Рауль встал с места.

– Вы ее знаете?

– Я слышал это имя.

– Она тоже любит, и ее последние письма говорят мне, что она счастлива. У меня, как я уже сказала вам, господин де Бражелон, половина ее души, но нет и сотой доли ее счастья. Поговорим теперь о вас. Кого вы любите во Франции?

– Одну милую девушку, чистую и нежную, как лилия.

– Но если она тоже любит вас, то почему вы печальны?

– До меня дошли слухи, что она меня больше не любит.

– Надеюсь, вы им не верите?

– Письмо, в котором сообщается об этом, не подписано.

– Аноним! Тут кроется предательство, – проговорила мисс Грефтон.

– Взгляните, – сказал Рауль, подавая девушке сто раз прочитанную им записку.

Мэри Грефтон взяла листок и прочла:

«Виконт, вы хорошо делаете, что развлекаетесь с придворными красавицами в Англии, потому что при дворе короля Людовика Четырнадцатого замок вашей любви осажден. Оставайтесь поэтому в Лондоне навсегда, бедный виконт, или скорее возвращайтесь в Париж».

– Без подписи? – спросила Мэри.

– Без подписи.

– Значит, не верьте.

– Но я получил еще одно письмо.

– От кого?

– От господина де Гиша.

– О, это другое дело! Что же он вам пишет?

– Читайте.

«Друг мой, я ранен, болен. Вернитесь, Рауль, вернитесь!

Де Гиш».

– Что же вы собираетесь делать? – спросила Мэри, у которой замерло сердце.

– Получив это письмо, я хотел было тотчас же испросить согласия короля на отъезд.

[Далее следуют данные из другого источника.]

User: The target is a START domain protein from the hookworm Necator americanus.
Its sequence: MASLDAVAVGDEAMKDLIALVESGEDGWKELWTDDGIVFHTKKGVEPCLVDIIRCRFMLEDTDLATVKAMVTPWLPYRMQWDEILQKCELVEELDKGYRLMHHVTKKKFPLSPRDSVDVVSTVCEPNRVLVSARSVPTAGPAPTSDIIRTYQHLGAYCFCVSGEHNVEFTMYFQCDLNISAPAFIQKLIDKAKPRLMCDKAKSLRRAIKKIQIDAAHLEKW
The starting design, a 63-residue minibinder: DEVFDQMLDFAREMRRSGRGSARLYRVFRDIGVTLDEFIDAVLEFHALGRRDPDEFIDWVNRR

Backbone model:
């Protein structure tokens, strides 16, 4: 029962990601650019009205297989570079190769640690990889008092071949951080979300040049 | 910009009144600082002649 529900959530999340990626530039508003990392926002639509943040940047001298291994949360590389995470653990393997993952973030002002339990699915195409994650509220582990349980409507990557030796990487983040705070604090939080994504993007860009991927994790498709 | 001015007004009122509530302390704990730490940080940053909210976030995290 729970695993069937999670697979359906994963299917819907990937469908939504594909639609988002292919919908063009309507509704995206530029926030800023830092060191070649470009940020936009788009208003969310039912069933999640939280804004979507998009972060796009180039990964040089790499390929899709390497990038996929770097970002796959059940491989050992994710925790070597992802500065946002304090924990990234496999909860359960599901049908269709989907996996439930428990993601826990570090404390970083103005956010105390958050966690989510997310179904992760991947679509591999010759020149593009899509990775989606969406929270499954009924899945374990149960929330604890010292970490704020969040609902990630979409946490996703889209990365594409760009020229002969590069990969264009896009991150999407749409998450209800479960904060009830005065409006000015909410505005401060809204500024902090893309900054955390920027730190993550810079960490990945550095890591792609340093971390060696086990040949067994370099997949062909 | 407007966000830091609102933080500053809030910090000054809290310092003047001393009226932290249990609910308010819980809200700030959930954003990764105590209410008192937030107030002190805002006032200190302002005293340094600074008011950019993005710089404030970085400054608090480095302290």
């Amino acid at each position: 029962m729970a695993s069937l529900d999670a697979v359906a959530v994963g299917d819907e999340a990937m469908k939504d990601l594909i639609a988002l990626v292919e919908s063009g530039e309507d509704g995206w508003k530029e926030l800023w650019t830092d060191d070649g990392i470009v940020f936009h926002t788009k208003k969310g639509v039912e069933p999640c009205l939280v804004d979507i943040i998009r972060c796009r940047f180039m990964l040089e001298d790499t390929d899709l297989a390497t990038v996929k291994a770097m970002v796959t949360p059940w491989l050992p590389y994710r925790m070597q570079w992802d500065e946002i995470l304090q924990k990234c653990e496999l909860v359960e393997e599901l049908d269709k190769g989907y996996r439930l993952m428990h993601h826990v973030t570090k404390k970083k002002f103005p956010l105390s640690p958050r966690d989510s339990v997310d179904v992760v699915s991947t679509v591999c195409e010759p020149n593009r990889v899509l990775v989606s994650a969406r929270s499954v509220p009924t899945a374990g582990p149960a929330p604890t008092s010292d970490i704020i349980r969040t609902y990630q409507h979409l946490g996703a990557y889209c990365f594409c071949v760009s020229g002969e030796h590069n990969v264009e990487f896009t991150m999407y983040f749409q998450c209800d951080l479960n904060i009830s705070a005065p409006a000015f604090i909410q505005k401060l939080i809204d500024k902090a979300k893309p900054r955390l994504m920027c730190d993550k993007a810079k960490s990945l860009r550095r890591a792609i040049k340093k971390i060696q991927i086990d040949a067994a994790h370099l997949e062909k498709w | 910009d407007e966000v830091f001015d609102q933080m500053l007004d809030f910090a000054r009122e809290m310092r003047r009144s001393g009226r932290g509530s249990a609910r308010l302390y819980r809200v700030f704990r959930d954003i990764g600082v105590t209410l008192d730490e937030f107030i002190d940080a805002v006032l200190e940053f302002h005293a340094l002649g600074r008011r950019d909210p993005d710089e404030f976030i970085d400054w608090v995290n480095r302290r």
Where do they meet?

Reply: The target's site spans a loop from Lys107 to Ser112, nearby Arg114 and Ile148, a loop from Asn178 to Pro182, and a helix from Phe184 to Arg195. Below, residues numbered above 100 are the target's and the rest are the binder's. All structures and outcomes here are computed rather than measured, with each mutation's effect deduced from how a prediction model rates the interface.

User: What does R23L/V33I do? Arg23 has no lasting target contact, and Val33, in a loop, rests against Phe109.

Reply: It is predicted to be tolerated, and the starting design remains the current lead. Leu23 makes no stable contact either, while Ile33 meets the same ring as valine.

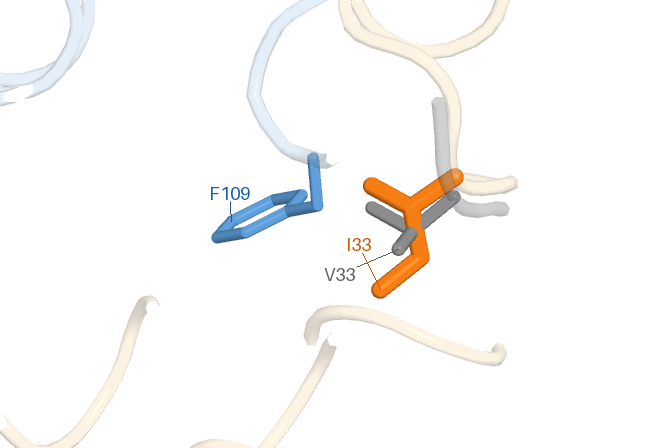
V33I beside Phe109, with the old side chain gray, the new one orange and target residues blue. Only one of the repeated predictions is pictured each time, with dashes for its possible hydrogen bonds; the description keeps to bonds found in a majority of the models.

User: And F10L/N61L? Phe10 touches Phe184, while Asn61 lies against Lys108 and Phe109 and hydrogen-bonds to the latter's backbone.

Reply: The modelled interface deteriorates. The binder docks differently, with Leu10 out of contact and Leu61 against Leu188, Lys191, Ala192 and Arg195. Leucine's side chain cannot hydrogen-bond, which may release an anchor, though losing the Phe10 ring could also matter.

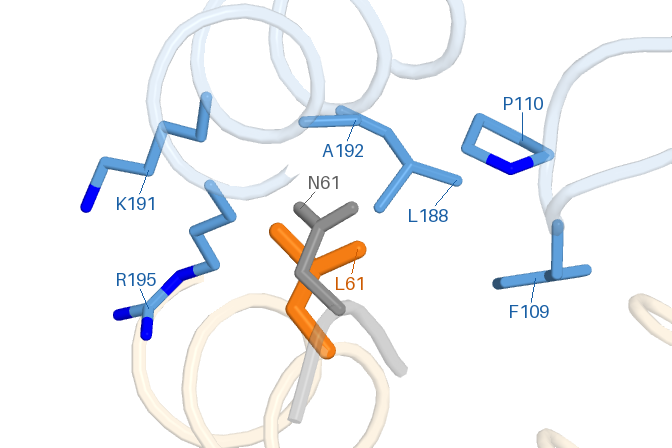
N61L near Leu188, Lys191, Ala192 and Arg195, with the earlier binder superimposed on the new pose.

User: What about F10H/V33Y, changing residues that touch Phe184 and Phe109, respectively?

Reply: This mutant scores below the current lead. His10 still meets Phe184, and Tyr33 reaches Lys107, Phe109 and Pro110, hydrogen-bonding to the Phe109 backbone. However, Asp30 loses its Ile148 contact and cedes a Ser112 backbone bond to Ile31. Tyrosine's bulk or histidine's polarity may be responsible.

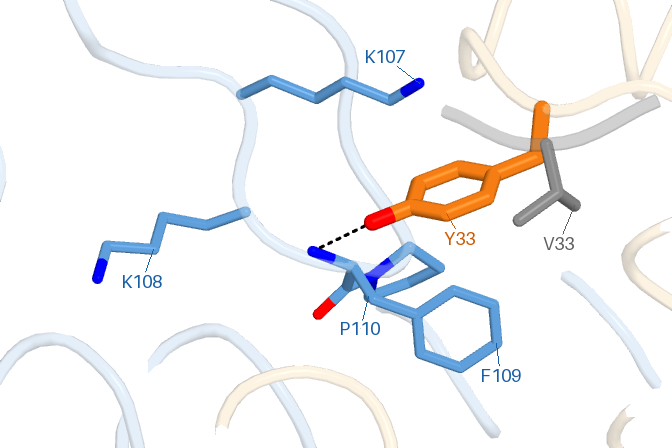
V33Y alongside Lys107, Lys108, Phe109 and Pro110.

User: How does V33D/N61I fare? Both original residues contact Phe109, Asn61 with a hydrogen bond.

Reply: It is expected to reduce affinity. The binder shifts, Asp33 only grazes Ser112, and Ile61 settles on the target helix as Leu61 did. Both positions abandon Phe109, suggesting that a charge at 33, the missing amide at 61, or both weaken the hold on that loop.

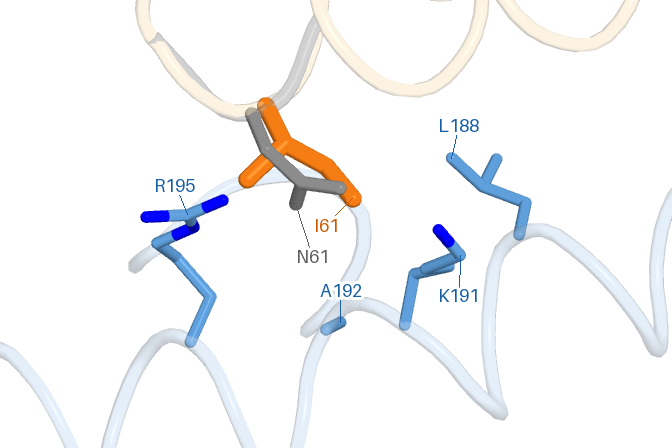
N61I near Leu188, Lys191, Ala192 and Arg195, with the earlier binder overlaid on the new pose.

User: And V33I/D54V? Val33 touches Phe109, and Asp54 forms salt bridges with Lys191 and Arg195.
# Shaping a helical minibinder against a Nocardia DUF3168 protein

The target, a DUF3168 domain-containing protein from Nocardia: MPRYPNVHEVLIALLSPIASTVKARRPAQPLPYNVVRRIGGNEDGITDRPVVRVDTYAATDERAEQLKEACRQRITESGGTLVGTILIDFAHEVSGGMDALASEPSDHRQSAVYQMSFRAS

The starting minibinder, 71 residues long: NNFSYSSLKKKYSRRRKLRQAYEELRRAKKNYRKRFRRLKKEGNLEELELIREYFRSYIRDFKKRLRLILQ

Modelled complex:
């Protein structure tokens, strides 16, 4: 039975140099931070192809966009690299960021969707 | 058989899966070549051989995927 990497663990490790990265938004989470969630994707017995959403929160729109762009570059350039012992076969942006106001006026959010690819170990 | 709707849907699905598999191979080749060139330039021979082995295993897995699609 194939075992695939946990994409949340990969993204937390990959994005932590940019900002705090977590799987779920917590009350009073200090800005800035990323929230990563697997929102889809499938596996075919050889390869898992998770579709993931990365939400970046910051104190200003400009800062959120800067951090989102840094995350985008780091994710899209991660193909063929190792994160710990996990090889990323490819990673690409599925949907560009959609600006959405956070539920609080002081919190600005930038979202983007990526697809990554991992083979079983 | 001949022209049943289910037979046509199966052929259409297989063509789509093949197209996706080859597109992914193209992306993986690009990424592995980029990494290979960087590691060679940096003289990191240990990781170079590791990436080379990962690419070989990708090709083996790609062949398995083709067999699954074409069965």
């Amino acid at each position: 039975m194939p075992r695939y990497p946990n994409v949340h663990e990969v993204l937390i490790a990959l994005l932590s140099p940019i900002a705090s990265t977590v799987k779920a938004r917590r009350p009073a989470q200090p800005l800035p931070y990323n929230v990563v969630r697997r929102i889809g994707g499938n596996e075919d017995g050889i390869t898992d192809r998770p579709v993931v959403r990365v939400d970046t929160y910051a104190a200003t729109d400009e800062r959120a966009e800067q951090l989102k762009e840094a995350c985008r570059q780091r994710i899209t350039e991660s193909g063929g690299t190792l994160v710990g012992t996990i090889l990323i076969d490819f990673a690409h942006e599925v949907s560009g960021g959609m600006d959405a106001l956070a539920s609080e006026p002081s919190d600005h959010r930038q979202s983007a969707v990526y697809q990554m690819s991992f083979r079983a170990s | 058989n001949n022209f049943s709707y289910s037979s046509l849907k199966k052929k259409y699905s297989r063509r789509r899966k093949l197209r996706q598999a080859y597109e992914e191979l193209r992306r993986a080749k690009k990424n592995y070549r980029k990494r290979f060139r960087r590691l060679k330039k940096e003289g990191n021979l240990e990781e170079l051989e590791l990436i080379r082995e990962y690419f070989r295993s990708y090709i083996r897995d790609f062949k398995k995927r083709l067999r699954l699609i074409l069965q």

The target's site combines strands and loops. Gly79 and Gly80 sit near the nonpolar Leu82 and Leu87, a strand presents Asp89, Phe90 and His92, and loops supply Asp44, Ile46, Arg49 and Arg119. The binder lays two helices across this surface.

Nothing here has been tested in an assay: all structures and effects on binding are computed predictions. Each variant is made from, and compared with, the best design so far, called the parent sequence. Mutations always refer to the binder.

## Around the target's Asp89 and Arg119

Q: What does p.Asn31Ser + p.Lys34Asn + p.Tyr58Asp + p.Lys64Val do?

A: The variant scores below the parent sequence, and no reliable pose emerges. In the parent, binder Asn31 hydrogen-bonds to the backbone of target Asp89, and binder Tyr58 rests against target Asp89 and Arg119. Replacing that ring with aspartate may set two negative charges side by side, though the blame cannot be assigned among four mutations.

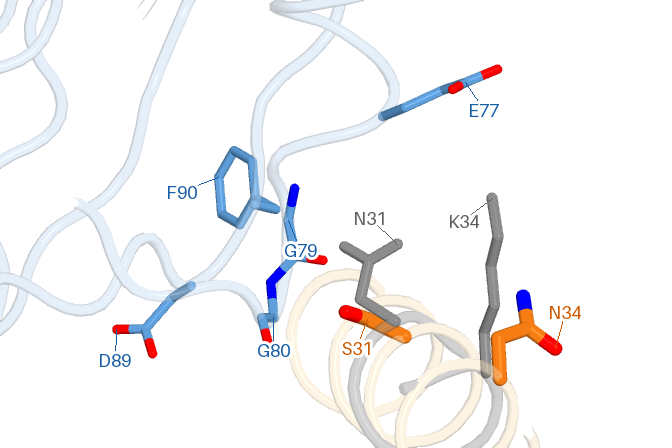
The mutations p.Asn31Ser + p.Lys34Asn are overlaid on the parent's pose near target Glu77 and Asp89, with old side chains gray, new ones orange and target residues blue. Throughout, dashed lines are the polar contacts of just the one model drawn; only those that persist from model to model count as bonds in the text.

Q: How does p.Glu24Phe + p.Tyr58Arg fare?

– Когда же вы получили письмо?

– Позавчера.

– На нем стоит пометка «Фонтенбло».

– Странно, не правда ли? Двор в Париже. Словом, я уехал бы. Но когда я обратился к королю с просьбой об отъезде, он рассмеялся и сказал:

«Господин посол, почему вы решили уехать? Разве ваш государь отзывает вас?» Я покраснел, смутился. В самом деле, король послал меня сюда, и я не получил от него приказания вернуться.

Мэри сдвинула брови и задумалась.

– И вы остаетесь? – поразилась она.

– Приходится, мадемуазель.

– А та, кого вы любите…

– Да?

– Она вам писала?

– Ни разу.

– Ни разу? Значит, она вас не любит?